His brother, Bal, suggests just speaking to Lucy instead. Maybe it was a misunderstood, drunken encounter. Ram refuses, saying it all comes down to racism. He has to stay angry and fight it—and he’ll have to, as Lucy has decided to put in a formal complaint, despite Ram’s two exceptional commendations from the chief constable.

Meanwhile, he trawls social media and police records for Lucy. Instead of speaking to Anna about options in the pregnancy, he stays out drinking and ignores her calls. She finds him passed out on a couch in the basement of his brother’s store in the morning. She’s getting a blood test; they can talk about options later.
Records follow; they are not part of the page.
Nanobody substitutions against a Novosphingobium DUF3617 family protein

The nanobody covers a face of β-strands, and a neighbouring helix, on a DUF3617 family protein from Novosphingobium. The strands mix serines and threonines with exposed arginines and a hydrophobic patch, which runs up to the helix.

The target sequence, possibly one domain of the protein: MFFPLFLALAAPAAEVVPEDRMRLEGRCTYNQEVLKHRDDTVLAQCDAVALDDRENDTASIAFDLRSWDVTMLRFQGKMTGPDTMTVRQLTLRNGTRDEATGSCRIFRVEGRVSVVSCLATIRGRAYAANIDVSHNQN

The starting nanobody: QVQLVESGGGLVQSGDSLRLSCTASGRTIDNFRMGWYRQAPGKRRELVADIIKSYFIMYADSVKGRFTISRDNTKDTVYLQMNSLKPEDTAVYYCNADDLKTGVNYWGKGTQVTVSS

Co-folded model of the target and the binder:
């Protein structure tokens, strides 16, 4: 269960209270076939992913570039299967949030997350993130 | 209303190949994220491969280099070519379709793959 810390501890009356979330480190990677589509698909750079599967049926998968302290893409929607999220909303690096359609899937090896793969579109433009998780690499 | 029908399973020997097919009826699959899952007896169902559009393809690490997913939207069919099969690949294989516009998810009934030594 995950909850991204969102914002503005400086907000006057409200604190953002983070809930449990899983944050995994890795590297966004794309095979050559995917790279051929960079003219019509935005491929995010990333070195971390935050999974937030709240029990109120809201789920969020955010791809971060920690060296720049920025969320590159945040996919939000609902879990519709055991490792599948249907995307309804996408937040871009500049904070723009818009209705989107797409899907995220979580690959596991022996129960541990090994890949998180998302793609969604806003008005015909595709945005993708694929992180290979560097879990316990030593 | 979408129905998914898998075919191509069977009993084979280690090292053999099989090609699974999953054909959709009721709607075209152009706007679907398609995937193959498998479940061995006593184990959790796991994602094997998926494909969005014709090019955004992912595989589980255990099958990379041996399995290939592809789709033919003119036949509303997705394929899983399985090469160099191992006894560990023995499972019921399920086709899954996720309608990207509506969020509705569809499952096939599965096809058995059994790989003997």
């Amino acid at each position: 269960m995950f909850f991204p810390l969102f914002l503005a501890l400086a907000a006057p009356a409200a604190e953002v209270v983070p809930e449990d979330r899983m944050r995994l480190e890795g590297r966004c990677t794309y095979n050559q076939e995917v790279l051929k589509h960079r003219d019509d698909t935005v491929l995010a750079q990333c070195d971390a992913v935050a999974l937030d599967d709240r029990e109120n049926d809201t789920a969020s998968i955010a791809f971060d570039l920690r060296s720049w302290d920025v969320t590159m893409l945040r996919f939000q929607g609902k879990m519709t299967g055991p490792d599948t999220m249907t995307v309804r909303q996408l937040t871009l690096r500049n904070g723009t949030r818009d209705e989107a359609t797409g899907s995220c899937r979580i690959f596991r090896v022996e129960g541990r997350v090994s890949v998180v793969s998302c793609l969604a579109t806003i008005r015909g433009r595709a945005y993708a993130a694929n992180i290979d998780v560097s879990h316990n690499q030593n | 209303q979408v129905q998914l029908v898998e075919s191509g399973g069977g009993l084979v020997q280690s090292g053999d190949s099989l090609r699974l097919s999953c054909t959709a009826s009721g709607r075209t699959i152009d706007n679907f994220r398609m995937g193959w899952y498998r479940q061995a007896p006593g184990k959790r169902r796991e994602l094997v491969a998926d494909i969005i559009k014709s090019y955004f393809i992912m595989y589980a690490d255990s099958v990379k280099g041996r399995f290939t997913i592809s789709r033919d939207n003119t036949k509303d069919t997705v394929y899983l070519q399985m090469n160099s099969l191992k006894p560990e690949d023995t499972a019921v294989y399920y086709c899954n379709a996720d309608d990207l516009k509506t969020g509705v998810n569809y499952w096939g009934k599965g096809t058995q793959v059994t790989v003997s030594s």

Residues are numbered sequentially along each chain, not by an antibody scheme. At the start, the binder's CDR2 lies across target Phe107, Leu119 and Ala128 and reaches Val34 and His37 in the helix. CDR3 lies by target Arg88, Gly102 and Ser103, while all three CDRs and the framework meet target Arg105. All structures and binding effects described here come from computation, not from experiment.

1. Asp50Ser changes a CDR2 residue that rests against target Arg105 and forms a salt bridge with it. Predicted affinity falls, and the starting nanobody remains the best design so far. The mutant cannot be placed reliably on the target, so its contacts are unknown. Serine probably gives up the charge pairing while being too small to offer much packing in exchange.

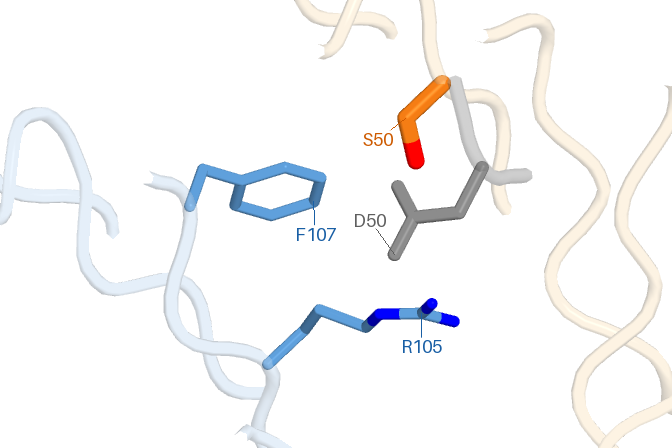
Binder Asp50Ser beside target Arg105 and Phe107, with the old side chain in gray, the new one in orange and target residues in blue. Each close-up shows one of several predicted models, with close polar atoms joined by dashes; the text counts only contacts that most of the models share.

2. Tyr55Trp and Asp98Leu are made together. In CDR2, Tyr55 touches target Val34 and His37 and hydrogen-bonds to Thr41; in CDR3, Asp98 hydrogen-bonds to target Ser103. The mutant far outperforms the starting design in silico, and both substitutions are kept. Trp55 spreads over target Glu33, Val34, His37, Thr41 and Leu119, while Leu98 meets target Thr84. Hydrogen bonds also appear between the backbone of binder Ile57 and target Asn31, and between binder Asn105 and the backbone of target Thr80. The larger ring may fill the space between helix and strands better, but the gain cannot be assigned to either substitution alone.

A DNA test confirms the victim’s identity as Matthew Walsh. His family struggled with drink and drugs—Walsh himself had various convictions and a warrant out—and his parents and girlfriend are all deceased. An older brother, Clive, may still be alive, and a son, Jerome, provides a DNA swab. He never met his father and doesn’t want to be involved in the chaos of his short life, but he offers to look for Christmas cards sent by Clive in case they have a return address.

Cassie approves a press release identifying Walsh as the victim without asking her commander first.

While Fogerty’s car from the time of his drunk driving charge has since been scrapped, Cassie and Sunny are able to track down the four other people who were in it that night, by cross-referencing first names taken by the traffic cop with police training records.

Ram was the only South Asian officer in Fogerty’s class of trainees, and now works in Vice. Fiona left the force after a year and a half, even though she seems to be related to a police officer whose grave she visits.

Dean left policing even earlier—and it’s rare for two people from the same class to leave the force so quickly. He seems to have made a detour into crime, but has mostly extricated himself now. He does do one job, bringing a van full of boxes labeled “server parts” and an envelope stuffed with cash from France to England. As he deposits the van in an isolated area, he calls Felix and tells him his debt is paid, and to never call him again—or Felix will regret it. Then he smashes his phone and throws it into the water.

This police training class graduated only six months before Cassie, but she doesn’t recognize the names of Ram, Fiona, or Dean. Liz Baildon, however, is familiar. She seems to have a good reputation—when she witnesses a motorcycle-jacking, she tries to stop it and is punched in return, but still gives a comprehensive report of the incident. By all accounts, she’s about to be appointed the chief constable of East Anglia.

Unless her mother derails it. While telling her caretaker, Eugenia, to throw away the flowers Liz sent for Mother’s Day, she also says she knows terrible things about Liz. She calls Liz after her interview for chief constable, asking how it went—she overheard Liz talking on the phone, though Liz didn’t want her to know about it. Going for such a big job is bold “under the circumstances,” she says, before hanging up.

When Liz hears on the news that Walsh has been identified, she is so shocked she drops and shatters her teacup. Fiona, Ram, and Dean are also startled.

But for now, Ram seems the most likely culprit. A witness whose statement was never formally taken, for some unknown reason, has said she saw a man running near Walsh’s last known appearance, with a South Asian man possibly chasing him.